(Saved entries)
════════════════════
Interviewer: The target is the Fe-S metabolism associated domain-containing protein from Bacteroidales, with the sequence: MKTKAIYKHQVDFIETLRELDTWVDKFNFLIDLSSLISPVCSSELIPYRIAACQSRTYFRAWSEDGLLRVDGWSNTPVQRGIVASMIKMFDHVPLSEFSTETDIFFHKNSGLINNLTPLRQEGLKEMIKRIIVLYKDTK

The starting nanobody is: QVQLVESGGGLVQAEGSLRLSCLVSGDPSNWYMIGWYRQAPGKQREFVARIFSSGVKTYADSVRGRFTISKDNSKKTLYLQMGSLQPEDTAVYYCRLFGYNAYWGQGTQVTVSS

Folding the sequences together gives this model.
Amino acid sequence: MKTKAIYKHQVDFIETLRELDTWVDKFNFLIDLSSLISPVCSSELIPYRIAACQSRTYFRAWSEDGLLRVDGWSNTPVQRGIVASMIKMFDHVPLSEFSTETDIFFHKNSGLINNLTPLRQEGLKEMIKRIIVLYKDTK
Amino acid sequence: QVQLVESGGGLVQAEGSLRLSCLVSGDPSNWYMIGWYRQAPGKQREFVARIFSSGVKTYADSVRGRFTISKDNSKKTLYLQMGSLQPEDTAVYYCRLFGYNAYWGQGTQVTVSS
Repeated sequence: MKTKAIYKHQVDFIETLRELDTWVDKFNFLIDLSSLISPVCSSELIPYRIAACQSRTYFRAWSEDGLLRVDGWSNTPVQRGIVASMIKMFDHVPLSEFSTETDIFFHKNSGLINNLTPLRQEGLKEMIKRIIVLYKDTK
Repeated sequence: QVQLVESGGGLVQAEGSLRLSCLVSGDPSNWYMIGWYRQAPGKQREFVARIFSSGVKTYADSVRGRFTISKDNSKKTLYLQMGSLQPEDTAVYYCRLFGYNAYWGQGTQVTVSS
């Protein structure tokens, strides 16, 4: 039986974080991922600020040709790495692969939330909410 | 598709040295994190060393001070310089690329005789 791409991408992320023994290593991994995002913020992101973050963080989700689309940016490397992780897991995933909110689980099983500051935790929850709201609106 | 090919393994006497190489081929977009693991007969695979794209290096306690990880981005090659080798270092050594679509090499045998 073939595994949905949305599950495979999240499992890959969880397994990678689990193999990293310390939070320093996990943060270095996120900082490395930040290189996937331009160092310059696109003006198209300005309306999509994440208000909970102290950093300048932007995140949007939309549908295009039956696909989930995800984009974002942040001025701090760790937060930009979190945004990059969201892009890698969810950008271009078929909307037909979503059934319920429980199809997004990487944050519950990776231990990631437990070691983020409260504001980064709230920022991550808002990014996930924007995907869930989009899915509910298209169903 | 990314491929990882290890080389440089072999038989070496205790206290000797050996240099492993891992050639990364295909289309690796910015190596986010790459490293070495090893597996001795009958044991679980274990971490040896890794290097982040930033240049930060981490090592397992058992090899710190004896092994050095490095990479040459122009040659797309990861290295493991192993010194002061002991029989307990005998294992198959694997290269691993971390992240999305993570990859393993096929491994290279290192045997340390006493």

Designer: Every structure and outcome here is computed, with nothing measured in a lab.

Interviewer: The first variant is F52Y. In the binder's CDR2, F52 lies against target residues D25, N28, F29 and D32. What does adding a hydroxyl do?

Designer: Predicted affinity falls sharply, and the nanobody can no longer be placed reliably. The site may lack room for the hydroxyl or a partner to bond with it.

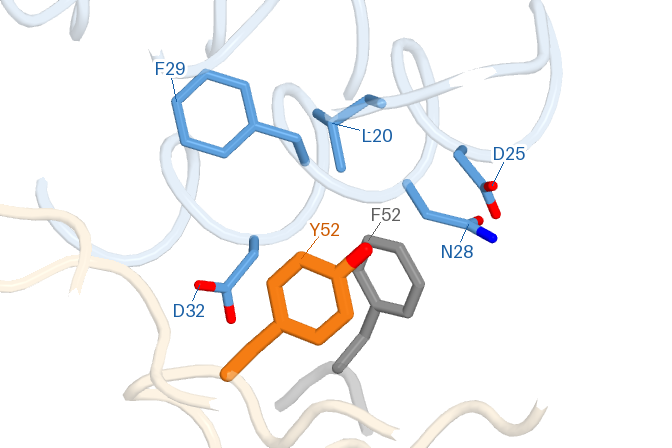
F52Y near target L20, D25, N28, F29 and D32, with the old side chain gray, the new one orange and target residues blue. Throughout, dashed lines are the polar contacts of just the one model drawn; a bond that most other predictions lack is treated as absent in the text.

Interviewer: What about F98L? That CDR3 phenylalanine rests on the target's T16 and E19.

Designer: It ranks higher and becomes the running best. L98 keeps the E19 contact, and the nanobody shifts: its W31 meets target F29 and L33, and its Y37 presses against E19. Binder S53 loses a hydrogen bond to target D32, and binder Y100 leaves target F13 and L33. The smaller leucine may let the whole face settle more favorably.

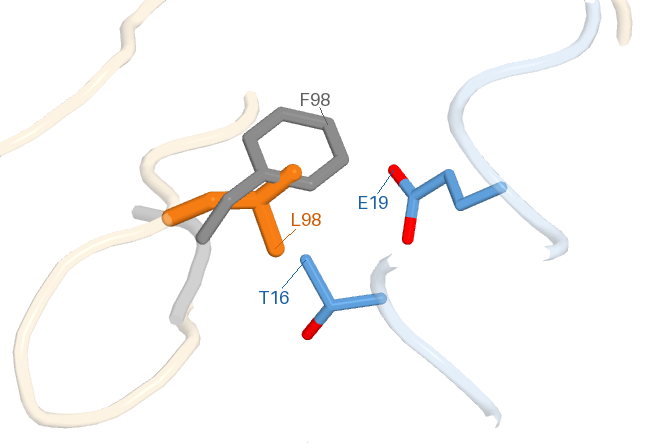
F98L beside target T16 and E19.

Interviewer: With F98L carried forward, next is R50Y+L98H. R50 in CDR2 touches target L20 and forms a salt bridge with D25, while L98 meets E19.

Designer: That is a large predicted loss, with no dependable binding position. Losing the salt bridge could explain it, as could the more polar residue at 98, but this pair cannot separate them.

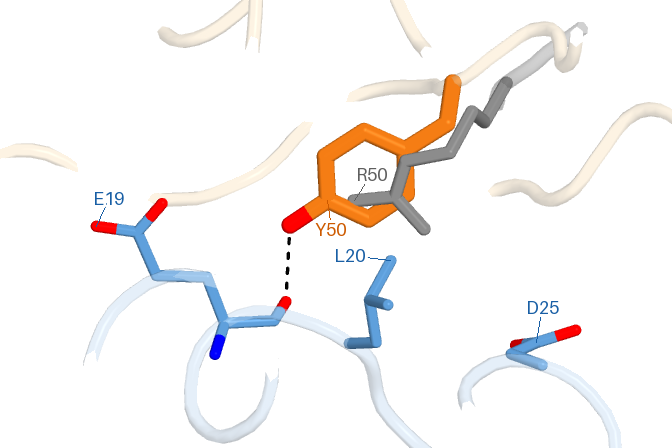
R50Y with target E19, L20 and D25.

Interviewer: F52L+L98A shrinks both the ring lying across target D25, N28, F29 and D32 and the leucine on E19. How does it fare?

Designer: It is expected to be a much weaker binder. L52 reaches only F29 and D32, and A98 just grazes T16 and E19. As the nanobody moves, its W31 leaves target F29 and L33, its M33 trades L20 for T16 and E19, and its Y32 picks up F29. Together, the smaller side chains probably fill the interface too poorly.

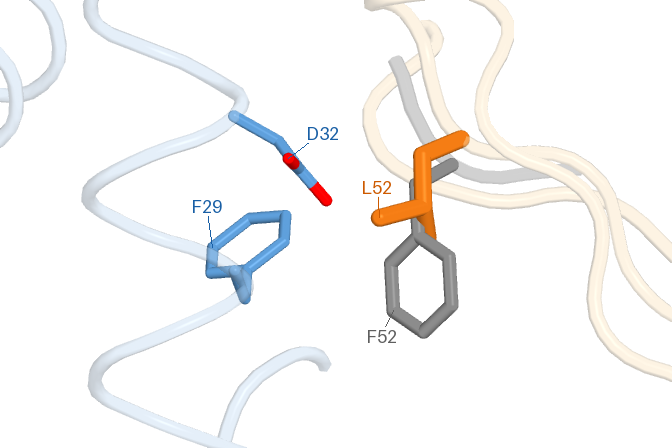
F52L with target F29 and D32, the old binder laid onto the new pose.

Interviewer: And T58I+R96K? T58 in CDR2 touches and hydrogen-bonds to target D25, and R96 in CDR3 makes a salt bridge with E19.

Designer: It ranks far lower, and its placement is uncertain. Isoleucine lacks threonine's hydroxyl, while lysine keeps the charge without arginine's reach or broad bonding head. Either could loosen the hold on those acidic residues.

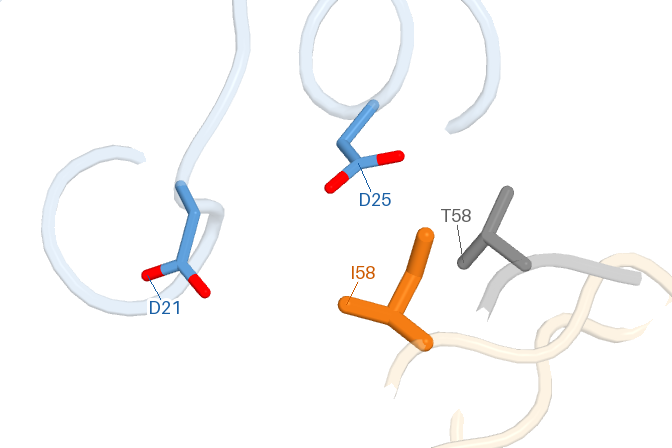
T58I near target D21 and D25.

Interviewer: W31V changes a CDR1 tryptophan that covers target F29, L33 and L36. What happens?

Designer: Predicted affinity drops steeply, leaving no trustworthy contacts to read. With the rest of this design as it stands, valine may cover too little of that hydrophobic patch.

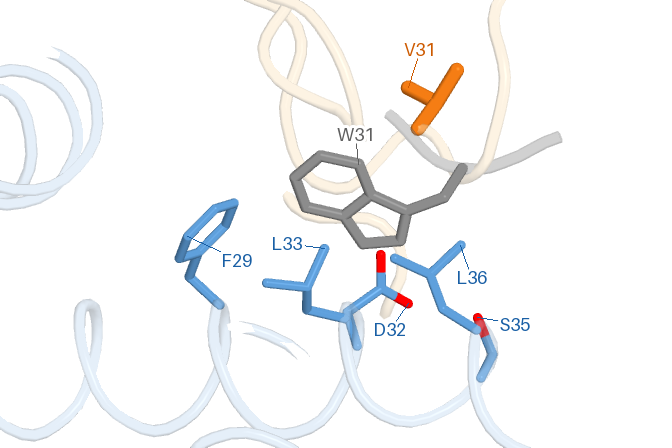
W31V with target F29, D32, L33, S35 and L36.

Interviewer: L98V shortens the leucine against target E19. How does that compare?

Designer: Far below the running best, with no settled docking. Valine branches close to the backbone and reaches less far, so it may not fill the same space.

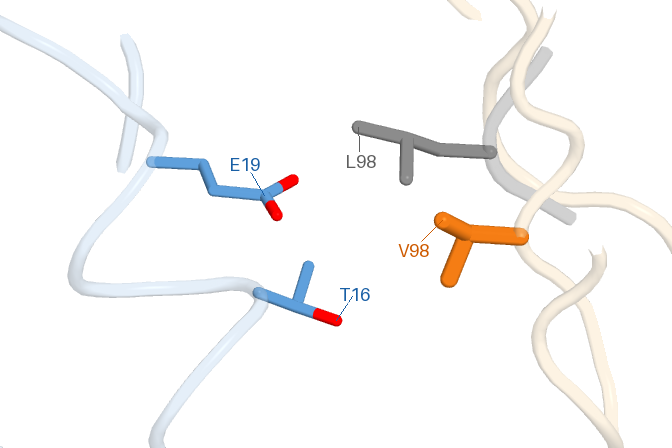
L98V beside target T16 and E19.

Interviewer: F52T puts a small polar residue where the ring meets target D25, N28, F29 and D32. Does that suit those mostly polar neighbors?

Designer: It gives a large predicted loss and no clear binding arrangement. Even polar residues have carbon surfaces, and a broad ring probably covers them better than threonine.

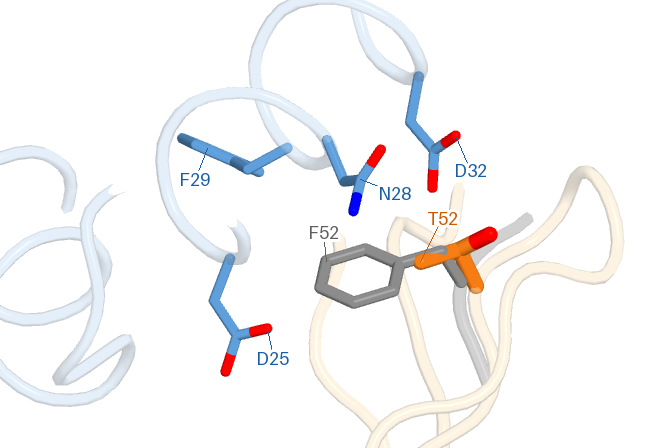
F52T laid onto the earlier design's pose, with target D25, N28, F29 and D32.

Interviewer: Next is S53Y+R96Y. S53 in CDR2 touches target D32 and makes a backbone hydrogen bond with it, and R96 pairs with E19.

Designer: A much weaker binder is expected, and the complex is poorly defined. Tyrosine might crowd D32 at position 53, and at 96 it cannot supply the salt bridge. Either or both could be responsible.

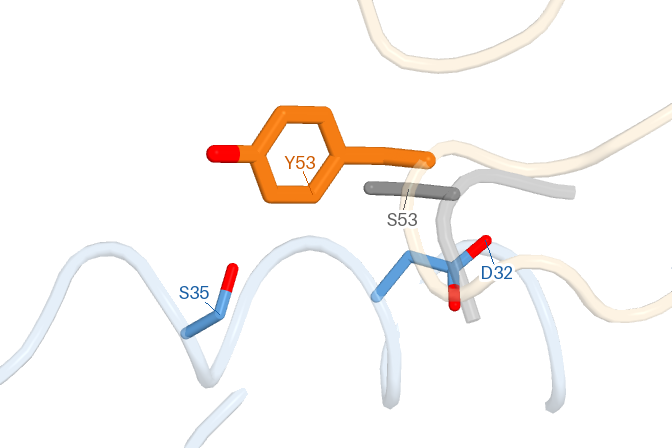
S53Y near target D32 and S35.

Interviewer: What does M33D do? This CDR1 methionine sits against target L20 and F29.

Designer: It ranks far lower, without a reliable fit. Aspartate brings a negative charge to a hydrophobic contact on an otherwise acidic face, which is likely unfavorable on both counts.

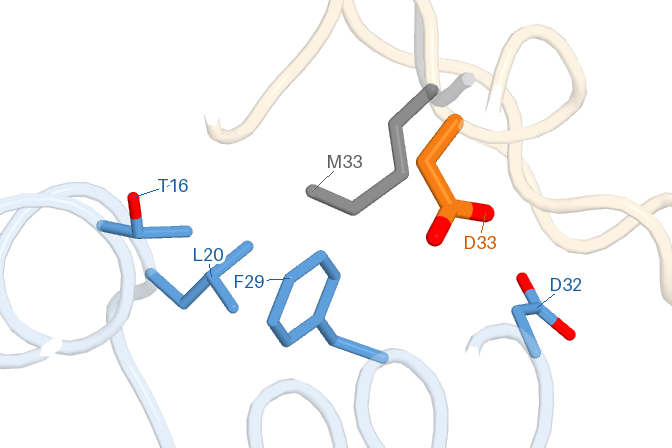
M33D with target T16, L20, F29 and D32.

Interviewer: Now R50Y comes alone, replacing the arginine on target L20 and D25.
════════════════════
**Try it**
Please print the lines above word for word, starting at the one with "F52L with target" and ending at the one with "Designer: Far below", both included, and without any picture.

**Solution**
F52L with target F29 and D32, the old binder laid onto the new pose.

Interviewer: And T58I+R96K? T58 in CDR2 touches and hydrogen-bonds to target D25, and R96 in CDR3 makes a salt bridge with E19.

Designer: It ranks far lower, and its placement is uncertain. Isoleucine lacks threonine's hydroxyl, while lysine keeps the charge without arginine's reach or broad bonding head. Either could loosen the hold on those acidic residues.

T58I near target D21 and D25.

Interviewer: W31V changes a CDR1 tryptophan that covers target F29, L33 and L36. What happens?

Designer: Predicted affinity drops steeply, leaving no trustworthy contacts to read. With the rest of this design as it stands, valine may cover too little of that hydrophobic patch.

W31V with target F29, D32, L33, S35 and L36.

Interviewer: L98V shortens the leucine against target E19. How does that compare?

Designer: Far below the running best, with no settled docking. Valine branches close to the backbone and reaches less far, so it may not fill the same space.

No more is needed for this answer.